Economic and market news
What happened overnight
In Japan, nominal wages rose 3.6% y/y in July compared to 4.5% in June, while real wages rose at a slower pace in July edging up 0.4% y/y compared to 1.1%, marking the second consecutive month of increases driven by pay hikes and summer bonuses. Wage growth is key for the Bank of Japan’s (BoJ) decisions in H2, with BoJ Governor Ueda emphasizing that broad pay increases must accompany rising prices for inflation to sustainably reach the 2% target. BoJ board member Takata echoed this, stating the BoJ could raise rates further if inflation roughly meets forecasts and companies continue to boost spending and wages, adding that recent market turmoil would not derail the bank’s long-term rate hike plan.
What happened yesterday
In the US, July’s JOLTs labour market data was significantly weaker than anticipated. Job openings dropped 7.7m (cons: 8.1m), the lowest level since 2021, while the June figure was revised down by 274k. At the same time, involuntary layoffs climbed higher to 1.8m from 1.6m, nearing pre-pandemic levels. Hires where little changed at 5.5m, whereas total separations increased by 336k to 5.4m.
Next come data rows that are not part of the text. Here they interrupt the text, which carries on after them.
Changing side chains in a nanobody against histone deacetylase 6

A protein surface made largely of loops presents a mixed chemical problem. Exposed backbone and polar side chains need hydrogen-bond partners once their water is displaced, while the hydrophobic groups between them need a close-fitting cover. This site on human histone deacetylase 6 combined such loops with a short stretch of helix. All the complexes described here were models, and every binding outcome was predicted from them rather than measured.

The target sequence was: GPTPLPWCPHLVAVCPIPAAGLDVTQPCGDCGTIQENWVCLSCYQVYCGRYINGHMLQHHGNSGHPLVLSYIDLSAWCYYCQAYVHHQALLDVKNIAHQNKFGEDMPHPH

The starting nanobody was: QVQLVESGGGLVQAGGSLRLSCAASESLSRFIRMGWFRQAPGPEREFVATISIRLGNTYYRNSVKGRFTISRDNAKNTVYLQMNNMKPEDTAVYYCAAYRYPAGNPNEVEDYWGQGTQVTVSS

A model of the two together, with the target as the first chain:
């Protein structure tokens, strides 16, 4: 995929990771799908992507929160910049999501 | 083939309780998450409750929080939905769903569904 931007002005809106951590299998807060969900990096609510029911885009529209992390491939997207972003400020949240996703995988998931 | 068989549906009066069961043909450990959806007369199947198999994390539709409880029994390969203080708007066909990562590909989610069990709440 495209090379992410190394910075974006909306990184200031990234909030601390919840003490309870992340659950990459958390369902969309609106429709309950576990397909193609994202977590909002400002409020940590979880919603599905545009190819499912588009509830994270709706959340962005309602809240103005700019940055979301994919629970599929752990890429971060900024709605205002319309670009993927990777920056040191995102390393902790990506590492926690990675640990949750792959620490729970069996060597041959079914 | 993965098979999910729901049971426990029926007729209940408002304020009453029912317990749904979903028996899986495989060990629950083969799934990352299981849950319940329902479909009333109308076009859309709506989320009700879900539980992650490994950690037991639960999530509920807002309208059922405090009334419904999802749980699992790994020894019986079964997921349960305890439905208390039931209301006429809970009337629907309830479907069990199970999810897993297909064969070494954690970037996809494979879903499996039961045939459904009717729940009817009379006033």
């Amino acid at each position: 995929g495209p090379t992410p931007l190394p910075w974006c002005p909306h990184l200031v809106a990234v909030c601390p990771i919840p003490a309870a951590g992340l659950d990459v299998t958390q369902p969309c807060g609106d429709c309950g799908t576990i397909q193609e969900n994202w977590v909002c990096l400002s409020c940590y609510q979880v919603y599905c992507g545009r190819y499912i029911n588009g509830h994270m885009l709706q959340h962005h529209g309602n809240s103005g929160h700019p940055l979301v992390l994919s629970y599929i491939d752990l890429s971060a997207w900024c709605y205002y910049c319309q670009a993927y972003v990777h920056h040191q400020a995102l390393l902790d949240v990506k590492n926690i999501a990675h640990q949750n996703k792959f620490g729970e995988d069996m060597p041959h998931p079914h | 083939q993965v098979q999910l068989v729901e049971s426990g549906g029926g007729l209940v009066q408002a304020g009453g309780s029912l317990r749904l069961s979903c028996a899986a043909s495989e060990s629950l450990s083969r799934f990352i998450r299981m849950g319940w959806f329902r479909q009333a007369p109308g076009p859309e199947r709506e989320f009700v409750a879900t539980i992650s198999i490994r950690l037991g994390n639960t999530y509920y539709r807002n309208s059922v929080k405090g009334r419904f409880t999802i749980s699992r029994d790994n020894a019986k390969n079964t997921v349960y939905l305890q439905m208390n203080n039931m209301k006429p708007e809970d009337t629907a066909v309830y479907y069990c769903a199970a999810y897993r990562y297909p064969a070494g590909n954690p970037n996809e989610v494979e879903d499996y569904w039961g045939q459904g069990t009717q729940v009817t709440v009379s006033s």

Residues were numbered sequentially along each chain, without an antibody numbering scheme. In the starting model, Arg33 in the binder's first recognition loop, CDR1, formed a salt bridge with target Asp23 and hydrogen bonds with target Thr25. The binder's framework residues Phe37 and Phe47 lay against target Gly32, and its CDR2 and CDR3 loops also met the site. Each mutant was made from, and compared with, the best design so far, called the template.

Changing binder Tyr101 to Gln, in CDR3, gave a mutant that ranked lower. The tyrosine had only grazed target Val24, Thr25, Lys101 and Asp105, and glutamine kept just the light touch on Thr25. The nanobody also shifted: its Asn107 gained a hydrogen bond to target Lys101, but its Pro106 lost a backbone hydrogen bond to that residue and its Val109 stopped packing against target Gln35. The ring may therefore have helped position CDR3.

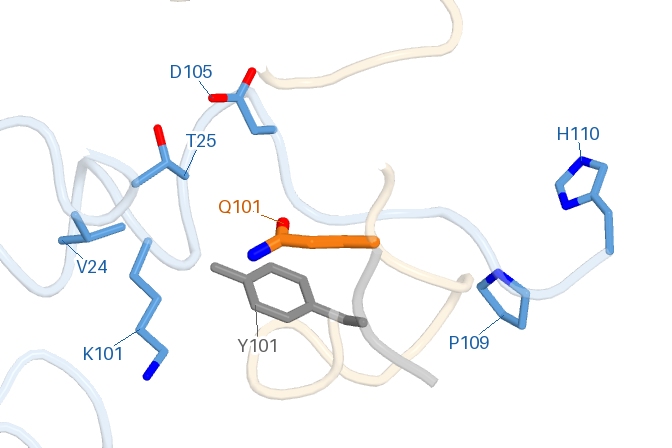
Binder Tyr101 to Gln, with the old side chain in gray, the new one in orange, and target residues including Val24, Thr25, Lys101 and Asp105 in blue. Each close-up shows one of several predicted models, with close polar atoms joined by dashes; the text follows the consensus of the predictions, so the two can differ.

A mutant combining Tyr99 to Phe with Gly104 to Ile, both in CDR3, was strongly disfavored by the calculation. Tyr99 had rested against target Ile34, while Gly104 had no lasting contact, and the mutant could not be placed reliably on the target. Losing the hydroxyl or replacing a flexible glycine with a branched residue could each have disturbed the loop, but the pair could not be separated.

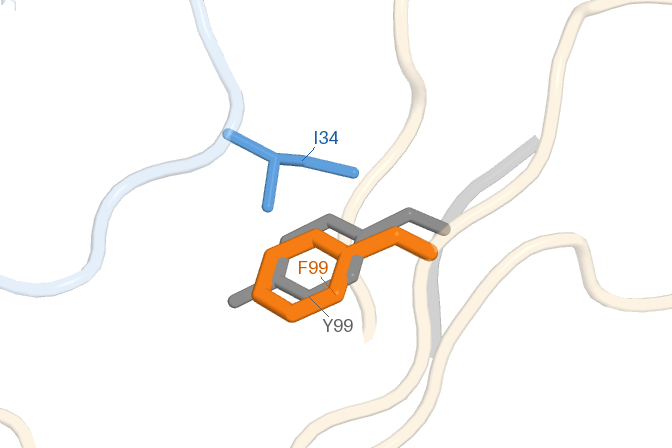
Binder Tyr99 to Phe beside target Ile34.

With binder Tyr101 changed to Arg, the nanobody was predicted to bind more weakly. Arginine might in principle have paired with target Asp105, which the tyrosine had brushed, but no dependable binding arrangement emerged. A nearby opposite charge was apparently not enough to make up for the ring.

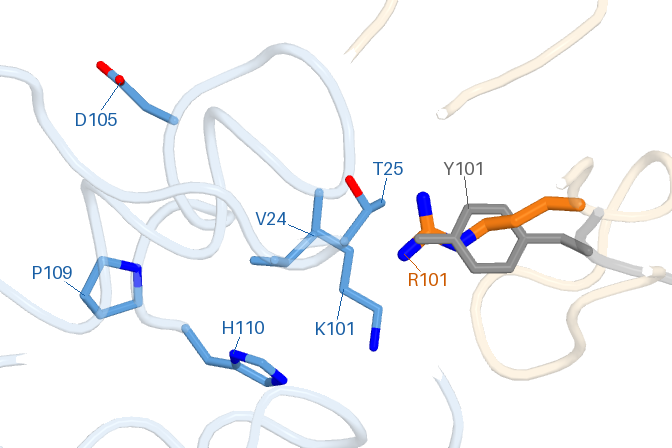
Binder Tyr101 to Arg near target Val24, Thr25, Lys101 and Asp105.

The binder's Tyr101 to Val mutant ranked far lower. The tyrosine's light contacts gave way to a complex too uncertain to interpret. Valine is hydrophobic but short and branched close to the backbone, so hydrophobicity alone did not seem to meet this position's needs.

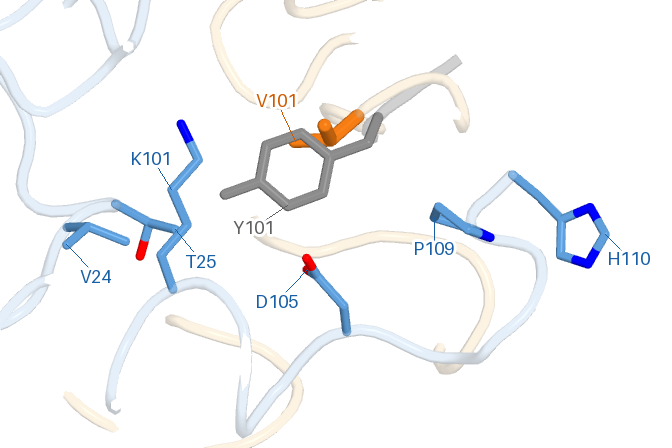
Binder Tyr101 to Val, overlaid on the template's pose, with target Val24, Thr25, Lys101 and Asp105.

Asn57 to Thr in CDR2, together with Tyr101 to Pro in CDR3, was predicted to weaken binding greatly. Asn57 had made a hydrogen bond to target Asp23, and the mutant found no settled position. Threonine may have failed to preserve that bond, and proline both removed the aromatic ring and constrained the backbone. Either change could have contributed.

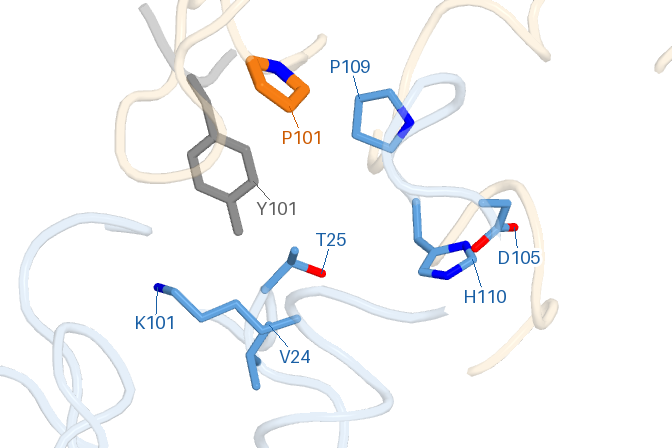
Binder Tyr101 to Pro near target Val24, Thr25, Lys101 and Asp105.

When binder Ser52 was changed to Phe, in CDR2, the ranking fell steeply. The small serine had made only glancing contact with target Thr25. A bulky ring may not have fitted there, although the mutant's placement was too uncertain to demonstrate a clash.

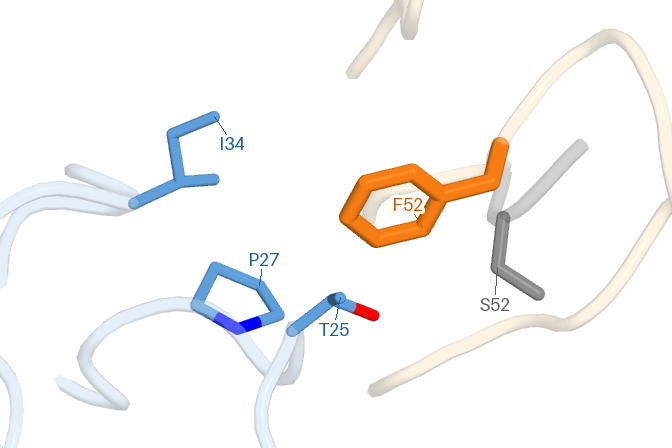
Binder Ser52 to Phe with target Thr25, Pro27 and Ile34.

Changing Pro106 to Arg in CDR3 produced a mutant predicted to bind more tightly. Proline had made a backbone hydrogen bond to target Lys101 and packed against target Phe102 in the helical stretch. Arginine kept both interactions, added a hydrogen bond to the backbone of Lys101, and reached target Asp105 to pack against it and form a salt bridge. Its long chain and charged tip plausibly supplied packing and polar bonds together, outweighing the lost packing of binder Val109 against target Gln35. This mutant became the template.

The ratio of job openings to unemployed is now 1.07, falling below typical 2019 levels for the first time since the pandemic began. This aligns with Fed Chair Powell’s Jackson Hole remarks that labour market conditions are already weaker than before Covid. Similarly, Atlanta Fed President Bostic emphasized maintaining restrictive policy for too long could disrupt the labour market and cause unnecessary hardship. Historically, further declines in labour demand from this point have often also translated into more pronounced upticks in unemployment rate. Markets reacted promptly, now viewing the FOMC’s September meeting as a 50/50 chance between a 25bp or 50bp rate cut – we expect 25bp. However, it must be noted that this was backward-looking data for July. The heavyweight is yet to come, with the August Jobs Report on Friday.
On the political front, Democratic presidential candidate Kamala Harris has proposed to increase the top capital gains tax rate to 28% compared to President Biden’s earlier budget plan to raise it to 39.6%.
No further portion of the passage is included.